Among the entries below, find the lines that hold the word "sequence" and report them.

START Data to process

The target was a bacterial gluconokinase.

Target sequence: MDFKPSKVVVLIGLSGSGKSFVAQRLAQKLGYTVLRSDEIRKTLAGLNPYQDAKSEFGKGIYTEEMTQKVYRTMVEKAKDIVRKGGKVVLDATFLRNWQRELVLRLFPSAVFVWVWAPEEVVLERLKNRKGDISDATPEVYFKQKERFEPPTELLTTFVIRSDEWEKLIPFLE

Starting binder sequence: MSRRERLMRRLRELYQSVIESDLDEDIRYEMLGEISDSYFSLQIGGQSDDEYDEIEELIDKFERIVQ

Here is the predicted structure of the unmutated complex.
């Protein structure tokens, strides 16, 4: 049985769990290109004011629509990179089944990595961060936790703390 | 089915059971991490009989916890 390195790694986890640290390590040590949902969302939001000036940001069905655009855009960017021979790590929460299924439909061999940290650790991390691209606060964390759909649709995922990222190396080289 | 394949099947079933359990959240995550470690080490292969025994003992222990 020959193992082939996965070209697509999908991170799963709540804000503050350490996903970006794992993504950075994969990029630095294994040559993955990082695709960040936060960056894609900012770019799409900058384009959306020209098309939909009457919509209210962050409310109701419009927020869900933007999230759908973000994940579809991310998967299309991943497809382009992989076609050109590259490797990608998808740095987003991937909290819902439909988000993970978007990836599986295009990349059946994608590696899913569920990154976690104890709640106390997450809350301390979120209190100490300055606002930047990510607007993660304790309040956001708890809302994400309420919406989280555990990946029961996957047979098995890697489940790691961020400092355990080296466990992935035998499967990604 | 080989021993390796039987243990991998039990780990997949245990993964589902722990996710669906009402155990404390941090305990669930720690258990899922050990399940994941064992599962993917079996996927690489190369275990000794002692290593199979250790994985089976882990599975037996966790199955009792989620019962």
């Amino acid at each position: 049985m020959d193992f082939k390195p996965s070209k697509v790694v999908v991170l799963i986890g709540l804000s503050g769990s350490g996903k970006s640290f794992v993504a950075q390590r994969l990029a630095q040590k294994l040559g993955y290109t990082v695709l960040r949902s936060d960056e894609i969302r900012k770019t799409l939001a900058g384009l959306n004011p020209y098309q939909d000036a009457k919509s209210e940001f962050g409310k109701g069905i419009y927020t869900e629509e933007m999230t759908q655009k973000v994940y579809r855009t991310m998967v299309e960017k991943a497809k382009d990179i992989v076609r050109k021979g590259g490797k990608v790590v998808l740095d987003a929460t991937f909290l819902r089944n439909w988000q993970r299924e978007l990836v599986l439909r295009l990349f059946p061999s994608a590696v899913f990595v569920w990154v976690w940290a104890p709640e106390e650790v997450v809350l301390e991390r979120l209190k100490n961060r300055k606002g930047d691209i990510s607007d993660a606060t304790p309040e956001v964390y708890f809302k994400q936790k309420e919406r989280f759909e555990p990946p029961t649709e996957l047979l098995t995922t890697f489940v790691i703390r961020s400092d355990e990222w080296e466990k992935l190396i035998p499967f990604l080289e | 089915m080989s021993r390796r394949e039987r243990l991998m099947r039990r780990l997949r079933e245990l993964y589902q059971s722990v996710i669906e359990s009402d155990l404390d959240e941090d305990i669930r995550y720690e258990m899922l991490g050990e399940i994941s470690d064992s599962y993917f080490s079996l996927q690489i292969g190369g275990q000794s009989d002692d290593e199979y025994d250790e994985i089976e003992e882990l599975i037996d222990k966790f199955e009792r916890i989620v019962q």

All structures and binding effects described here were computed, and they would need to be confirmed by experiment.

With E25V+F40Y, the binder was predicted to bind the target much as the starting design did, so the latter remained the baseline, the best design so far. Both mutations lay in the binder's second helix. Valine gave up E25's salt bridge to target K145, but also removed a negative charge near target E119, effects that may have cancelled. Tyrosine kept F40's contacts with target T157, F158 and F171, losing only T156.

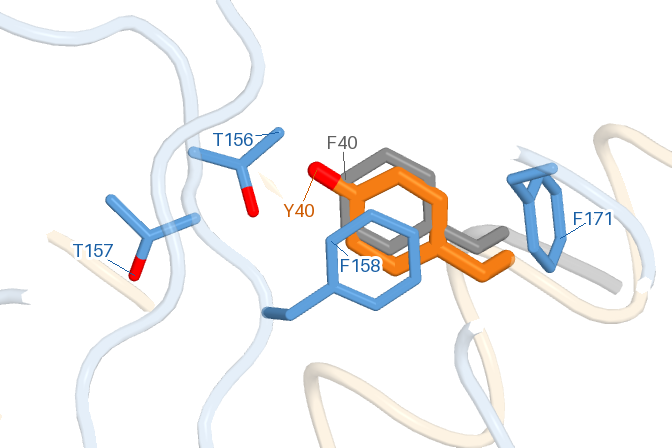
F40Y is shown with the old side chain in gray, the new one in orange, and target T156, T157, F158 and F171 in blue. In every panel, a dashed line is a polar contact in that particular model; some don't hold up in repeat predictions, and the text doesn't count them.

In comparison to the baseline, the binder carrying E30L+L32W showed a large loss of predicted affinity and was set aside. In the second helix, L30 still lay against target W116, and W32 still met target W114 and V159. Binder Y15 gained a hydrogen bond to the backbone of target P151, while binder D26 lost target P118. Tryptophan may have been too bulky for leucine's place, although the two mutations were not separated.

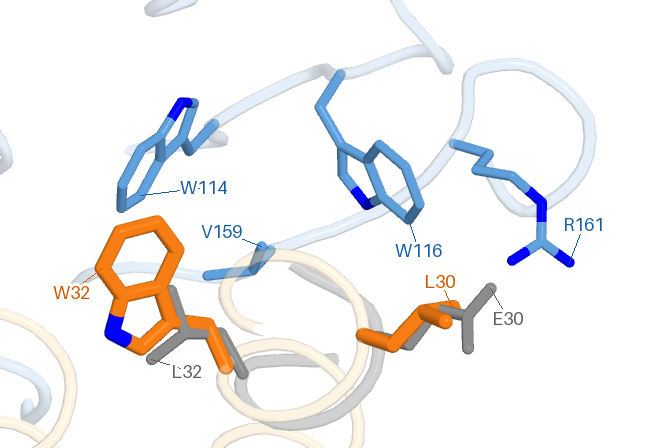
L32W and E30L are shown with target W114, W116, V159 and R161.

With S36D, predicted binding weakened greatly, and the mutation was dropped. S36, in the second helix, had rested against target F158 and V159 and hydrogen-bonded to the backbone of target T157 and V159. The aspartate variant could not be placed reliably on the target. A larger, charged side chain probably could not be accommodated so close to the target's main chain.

END Data to process

■ **Response**
Target sequence: MDFKPSKVVVLIGLSGSGKSFVAQRLAQKLGYTVLRSDEIRKTLAGLNPYQDAKSEFGKGIYTEEMTQKVYRTMVEKAKDIVRKGGKVVLDATFLRNWQRELVLRLFPSAVFVWVWAPEEVVLERLKNRKGDISDATPEVYFKQKERFEPPTELLTTFVIRSDEWEKLIPFLE
Starting binder sequence: MSRRERLMRRLRELYQSVIESDLDEDIRYEMLGEISDSYFSLQIGGQSDDEYDEIEELIDKFERIVQ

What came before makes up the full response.